ASSIGNED TASK →
Under this line are the records; repeat exactly the lines starting at the one containing "## Round 1: Phe59Trp and Asp102Gln" and ending at the one containing "## Round 5: Leu105Pro and Val106Glu", omitting pictures.

Items from a dataset
╭──
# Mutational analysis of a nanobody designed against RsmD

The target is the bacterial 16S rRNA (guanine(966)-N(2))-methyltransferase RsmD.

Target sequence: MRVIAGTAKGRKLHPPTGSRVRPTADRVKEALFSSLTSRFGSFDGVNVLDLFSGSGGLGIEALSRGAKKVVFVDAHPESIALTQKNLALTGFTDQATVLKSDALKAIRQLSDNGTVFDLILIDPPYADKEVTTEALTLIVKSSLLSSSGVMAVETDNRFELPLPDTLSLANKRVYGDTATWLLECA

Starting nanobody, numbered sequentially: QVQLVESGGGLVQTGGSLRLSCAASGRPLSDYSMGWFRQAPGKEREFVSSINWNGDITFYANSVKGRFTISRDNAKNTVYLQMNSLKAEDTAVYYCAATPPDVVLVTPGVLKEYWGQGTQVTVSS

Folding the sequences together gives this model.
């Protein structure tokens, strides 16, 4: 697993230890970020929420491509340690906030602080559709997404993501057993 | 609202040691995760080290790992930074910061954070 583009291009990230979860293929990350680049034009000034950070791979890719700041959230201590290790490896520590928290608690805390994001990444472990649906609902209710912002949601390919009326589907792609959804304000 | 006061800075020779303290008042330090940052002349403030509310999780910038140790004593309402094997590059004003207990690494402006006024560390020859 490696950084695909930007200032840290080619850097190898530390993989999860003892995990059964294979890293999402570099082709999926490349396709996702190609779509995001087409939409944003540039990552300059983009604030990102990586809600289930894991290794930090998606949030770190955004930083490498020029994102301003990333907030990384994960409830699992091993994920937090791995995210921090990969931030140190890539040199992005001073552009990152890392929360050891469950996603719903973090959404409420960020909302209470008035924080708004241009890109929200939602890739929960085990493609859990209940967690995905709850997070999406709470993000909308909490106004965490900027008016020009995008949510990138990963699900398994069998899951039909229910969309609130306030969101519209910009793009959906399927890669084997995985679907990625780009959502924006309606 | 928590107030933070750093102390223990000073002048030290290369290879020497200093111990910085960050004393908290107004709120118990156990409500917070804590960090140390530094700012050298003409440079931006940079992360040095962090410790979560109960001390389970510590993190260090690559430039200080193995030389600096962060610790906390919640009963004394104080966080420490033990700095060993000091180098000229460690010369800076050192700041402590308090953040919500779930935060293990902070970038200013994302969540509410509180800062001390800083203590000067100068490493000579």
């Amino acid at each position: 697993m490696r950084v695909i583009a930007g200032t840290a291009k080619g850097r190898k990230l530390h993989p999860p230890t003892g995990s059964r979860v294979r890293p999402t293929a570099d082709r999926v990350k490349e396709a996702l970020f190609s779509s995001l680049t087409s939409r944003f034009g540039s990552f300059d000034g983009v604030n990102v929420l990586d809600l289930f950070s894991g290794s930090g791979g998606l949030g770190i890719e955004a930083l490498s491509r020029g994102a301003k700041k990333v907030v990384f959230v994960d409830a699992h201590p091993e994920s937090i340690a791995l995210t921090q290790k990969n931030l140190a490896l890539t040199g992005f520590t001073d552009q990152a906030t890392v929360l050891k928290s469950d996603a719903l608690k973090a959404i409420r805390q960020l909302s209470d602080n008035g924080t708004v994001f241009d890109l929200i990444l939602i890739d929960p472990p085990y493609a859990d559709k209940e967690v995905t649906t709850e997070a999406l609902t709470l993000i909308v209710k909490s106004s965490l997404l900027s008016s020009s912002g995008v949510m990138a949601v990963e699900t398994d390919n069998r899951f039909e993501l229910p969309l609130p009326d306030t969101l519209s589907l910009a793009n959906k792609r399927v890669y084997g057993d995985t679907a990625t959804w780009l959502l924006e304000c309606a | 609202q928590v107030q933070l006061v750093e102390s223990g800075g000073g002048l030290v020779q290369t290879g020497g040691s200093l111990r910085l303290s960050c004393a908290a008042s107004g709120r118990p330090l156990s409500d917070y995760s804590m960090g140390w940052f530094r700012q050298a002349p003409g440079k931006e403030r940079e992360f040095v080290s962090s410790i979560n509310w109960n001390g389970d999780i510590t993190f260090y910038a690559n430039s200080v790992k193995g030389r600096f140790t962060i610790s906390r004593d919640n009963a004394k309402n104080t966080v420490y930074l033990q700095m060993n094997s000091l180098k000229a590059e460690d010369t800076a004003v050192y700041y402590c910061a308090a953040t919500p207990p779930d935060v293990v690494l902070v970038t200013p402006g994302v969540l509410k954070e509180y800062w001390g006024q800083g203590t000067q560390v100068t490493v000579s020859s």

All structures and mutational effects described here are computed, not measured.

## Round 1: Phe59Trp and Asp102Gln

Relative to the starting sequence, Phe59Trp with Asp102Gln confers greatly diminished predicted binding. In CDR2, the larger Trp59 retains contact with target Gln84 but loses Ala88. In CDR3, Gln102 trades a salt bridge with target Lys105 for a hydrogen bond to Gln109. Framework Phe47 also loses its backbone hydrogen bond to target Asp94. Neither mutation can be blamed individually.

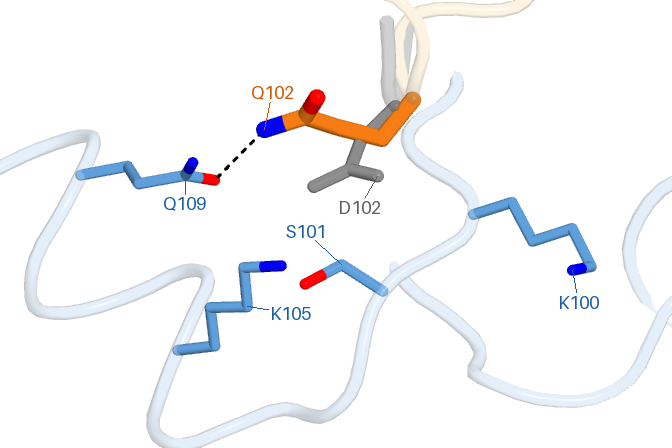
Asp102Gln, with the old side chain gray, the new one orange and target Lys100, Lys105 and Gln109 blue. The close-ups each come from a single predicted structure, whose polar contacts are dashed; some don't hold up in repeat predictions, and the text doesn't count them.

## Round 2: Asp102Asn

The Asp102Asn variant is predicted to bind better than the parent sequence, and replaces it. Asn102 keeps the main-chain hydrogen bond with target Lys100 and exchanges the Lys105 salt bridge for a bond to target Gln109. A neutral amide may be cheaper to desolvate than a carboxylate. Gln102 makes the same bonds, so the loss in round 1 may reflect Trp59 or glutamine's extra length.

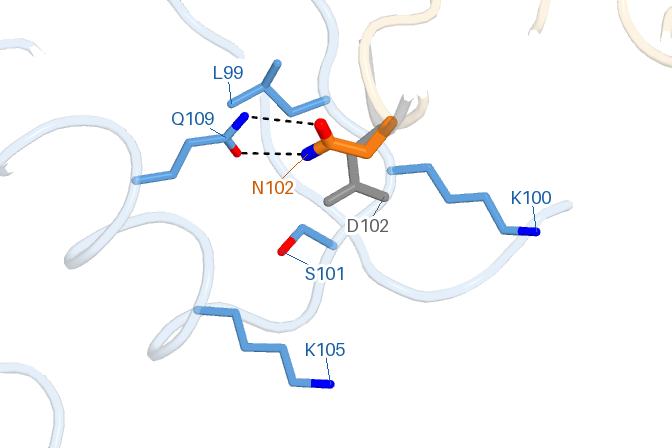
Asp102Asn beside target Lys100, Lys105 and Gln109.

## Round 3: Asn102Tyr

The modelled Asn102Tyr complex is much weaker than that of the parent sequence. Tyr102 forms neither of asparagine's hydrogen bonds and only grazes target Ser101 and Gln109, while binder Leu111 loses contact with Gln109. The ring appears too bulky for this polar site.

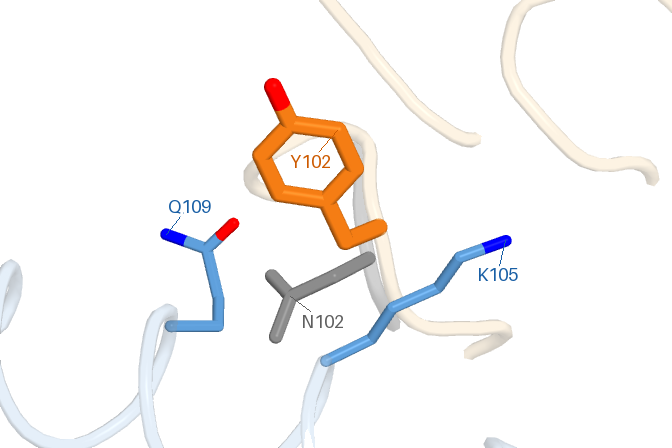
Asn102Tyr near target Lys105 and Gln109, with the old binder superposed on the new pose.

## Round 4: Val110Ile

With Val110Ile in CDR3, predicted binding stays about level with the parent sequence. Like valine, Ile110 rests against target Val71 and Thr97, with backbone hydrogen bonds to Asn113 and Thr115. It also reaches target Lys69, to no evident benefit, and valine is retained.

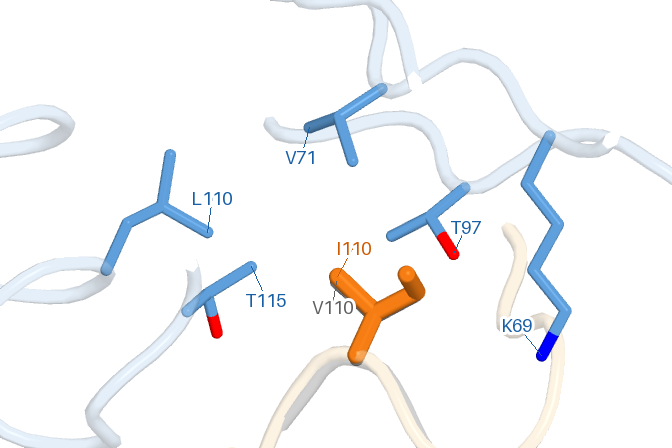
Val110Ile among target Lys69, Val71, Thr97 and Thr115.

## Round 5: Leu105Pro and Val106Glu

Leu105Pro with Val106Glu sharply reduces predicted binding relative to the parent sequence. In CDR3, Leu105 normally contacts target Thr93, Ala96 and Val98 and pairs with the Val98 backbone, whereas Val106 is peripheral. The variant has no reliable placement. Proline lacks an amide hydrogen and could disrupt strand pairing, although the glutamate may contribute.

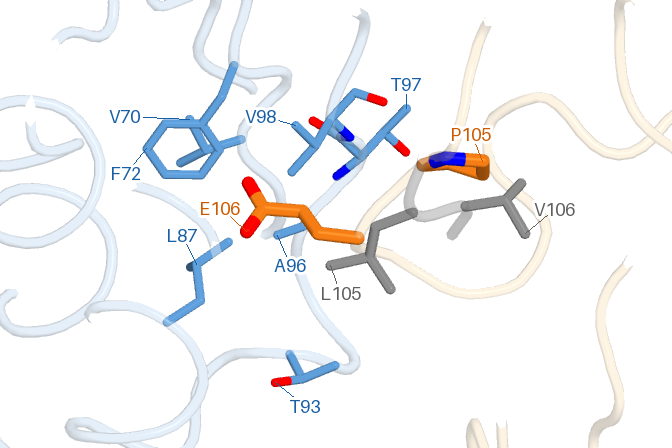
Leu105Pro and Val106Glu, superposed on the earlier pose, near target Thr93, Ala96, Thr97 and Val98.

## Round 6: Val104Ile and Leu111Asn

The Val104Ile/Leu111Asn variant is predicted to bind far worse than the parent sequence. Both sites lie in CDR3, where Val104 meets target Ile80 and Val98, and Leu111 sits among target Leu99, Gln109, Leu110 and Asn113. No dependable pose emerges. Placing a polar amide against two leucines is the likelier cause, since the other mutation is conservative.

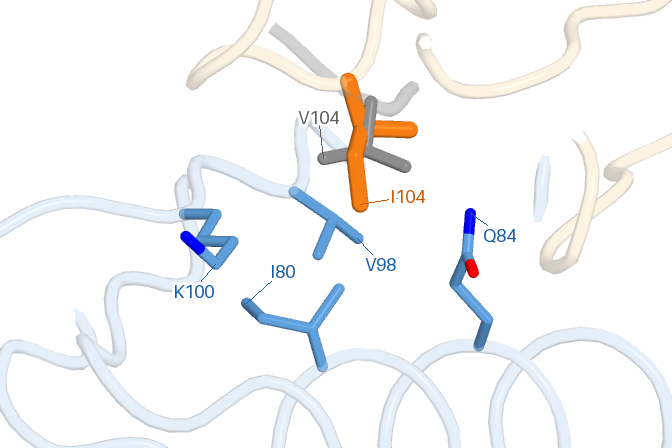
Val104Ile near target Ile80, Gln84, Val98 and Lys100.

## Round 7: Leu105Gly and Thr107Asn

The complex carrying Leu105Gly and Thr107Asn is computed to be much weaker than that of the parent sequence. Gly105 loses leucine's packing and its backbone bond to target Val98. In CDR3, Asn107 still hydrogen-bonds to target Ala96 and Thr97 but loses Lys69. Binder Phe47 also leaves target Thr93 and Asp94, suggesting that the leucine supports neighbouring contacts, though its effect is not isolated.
╰──
WRITTEN SOLUTION →
## Round 1: Phe59Trp and Asp102Gln

Relative to the starting sequence, Phe59Trp with Asp102Gln confers greatly diminished predicted binding. In CDR2, the larger Trp59 retains contact with target Gln84 but loses Ala88. In CDR3, Gln102 trades a salt bridge with target Lys105 for a hydrogen bond to Gln109. Framework Phe47 also loses its backbone hydrogen bond to target Asp94. Neither mutation can be blamed individually.

Asp102Gln, with the old side chain gray, the new one orange and target Lys100, Lys105 and Gln109 blue. The close-ups each come from a single predicted structure, whose polar contacts are dashed; some don't hold up in repeat predictions, and the text doesn't count them.

## Round 2: Asp102Asn

The Asp102Asn variant is predicted to bind better than the parent sequence, and replaces it. Asn102 keeps the main-chain hydrogen bond with target Lys100 and exchanges the Lys105 salt bridge for a bond to target Gln109. A neutral amide may be cheaper to desolvate than a carboxylate. Gln102 makes the same bonds, so the loss in round 1 may reflect Trp59 or glutamine's extra length.

Asp102Asn beside target Lys100, Lys105 and Gln109.

## Round 3: Asn102Tyr

The modelled Asn102Tyr complex is much weaker than that of the parent sequence. Tyr102 forms neither of asparagine's hydrogen bonds and only grazes target Ser101 and Gln109, while binder Leu111 loses contact with Gln109. The ring appears too bulky for this polar site.

Asn102Tyr near target Lys105 and Gln109, with the old binder superposed on the new pose.

## Round 4: Val110Ile

With Val110Ile in CDR3, predicted binding stays about level with the parent sequence. Like valine, Ile110 rests against target Val71 and Thr97, with backbone hydrogen bonds to Asn113 and Thr115. It also reaches target Lys69, to no evident benefit, and valine is retained.

Val110Ile among target Lys69, Val71, Thr97 and Thr115.

## Round 5: Leu105Pro and Val106Glu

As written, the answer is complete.